Thanks to the internet, I was able to find the remaining members of her family and ask about Arwin. What a story! She was born in Richford, and with her husband, raised her children and ran a dairy farm, but in her spare time wrote poetry which she often read for Grange events. When her husband died unexpectedly, she moved to Montpelier, finished her GED and worked at the library, still writing poetry. Then, Jack Garrelick, a disabled veteran at a VA hospital in Mississipi posted an ad looking for a collaborator on a song project for peace. Although she was at first suspicious of a “song shark” con, Arwin responded, and after a visit by Jack to Montpelier and many letters back and forth, they fell in love, married, and, from their home on East State Street in Montpelier, began the Music Mission for Peace in 1964, which they also called their Bedside Peace Corps.
Arwin left each day’s effort on the breakfast table as she left for work at the library around the corner. Jack wrote a tune ready for her by dinnertime, and after editing they printed the song and sent it to world leaders. They received as gifts from these world leaders 28 rare instruments, a lute from Anwar Sadat, a shofar from Golda Meir, and an ancient flute that was hand-delivered by the Ambassador from Thailand, who arrived in Montpelier by private plane in 1966 to meet them. Hubert Humphrey wrote, “I wish I had an army of people with your ideals.” Yet their story has been forgotten.

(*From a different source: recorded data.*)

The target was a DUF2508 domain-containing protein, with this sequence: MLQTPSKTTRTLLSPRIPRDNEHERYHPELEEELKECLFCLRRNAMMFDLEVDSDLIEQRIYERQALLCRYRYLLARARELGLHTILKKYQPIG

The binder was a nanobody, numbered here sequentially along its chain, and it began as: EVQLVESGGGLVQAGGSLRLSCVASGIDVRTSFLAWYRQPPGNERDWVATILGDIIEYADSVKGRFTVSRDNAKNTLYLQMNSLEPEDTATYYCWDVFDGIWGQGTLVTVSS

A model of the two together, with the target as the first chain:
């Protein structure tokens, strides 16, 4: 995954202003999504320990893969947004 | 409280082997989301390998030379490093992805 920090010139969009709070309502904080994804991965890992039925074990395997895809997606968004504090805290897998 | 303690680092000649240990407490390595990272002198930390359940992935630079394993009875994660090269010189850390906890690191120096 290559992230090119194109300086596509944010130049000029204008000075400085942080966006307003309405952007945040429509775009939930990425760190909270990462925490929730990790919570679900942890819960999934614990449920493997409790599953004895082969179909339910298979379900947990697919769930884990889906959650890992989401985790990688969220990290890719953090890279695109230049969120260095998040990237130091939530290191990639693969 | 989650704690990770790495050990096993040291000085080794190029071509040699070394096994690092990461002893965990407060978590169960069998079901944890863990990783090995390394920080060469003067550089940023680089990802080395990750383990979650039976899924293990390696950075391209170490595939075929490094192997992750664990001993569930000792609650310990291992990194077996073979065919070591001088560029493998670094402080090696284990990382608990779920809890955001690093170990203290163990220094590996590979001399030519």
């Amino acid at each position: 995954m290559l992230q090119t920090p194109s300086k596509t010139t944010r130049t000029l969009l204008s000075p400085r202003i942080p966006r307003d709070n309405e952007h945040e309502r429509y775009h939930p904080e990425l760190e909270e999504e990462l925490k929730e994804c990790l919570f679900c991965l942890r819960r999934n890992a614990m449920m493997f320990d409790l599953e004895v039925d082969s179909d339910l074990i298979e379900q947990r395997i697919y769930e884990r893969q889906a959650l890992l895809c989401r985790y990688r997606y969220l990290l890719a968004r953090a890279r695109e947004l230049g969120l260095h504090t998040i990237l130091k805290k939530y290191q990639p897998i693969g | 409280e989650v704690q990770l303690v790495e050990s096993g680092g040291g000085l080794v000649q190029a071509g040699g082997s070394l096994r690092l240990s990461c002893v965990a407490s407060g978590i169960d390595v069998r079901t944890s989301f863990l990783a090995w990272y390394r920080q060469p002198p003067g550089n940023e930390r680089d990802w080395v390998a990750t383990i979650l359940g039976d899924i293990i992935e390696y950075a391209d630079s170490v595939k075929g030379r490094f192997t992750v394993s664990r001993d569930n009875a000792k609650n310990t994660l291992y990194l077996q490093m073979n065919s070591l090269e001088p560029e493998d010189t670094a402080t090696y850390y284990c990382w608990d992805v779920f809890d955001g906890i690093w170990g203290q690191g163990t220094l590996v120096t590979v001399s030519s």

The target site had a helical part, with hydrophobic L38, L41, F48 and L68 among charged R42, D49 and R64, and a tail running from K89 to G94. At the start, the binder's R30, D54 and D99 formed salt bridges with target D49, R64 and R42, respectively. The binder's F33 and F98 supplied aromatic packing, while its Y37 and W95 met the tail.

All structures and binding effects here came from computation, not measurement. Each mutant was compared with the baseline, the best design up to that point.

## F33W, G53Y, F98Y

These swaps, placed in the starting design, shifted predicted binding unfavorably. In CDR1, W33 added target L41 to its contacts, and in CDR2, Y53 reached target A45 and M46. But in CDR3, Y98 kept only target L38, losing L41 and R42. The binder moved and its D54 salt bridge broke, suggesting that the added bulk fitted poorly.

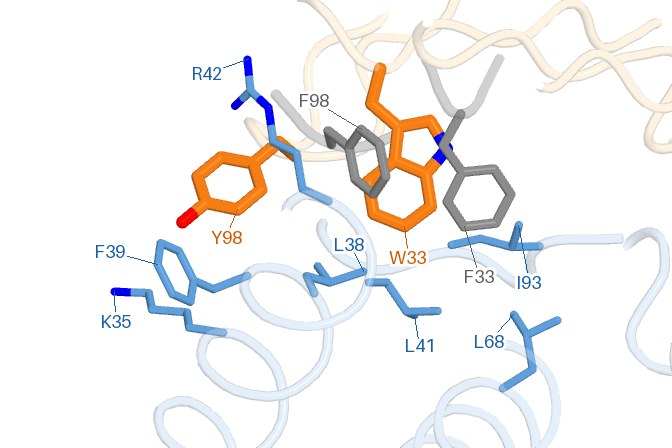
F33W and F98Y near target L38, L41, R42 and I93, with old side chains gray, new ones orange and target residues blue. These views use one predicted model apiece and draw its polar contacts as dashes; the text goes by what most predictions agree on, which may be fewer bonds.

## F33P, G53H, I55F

One song, Forward Together, written for the 1976 Bicentenniel, made its way to the Vermont History Center in Barre. But most of the songs ended up in family member’s attics and at that tag sale. I find the story of Arwin Garrelick especially inspiring because from her little corner of Vermont she used her talents to work for peace, believing that if people all put their minds to peace, it would really happen. In those Cold War days, she walked to the post office and sent songs around the world, hoping that the universal language of music would make a difference.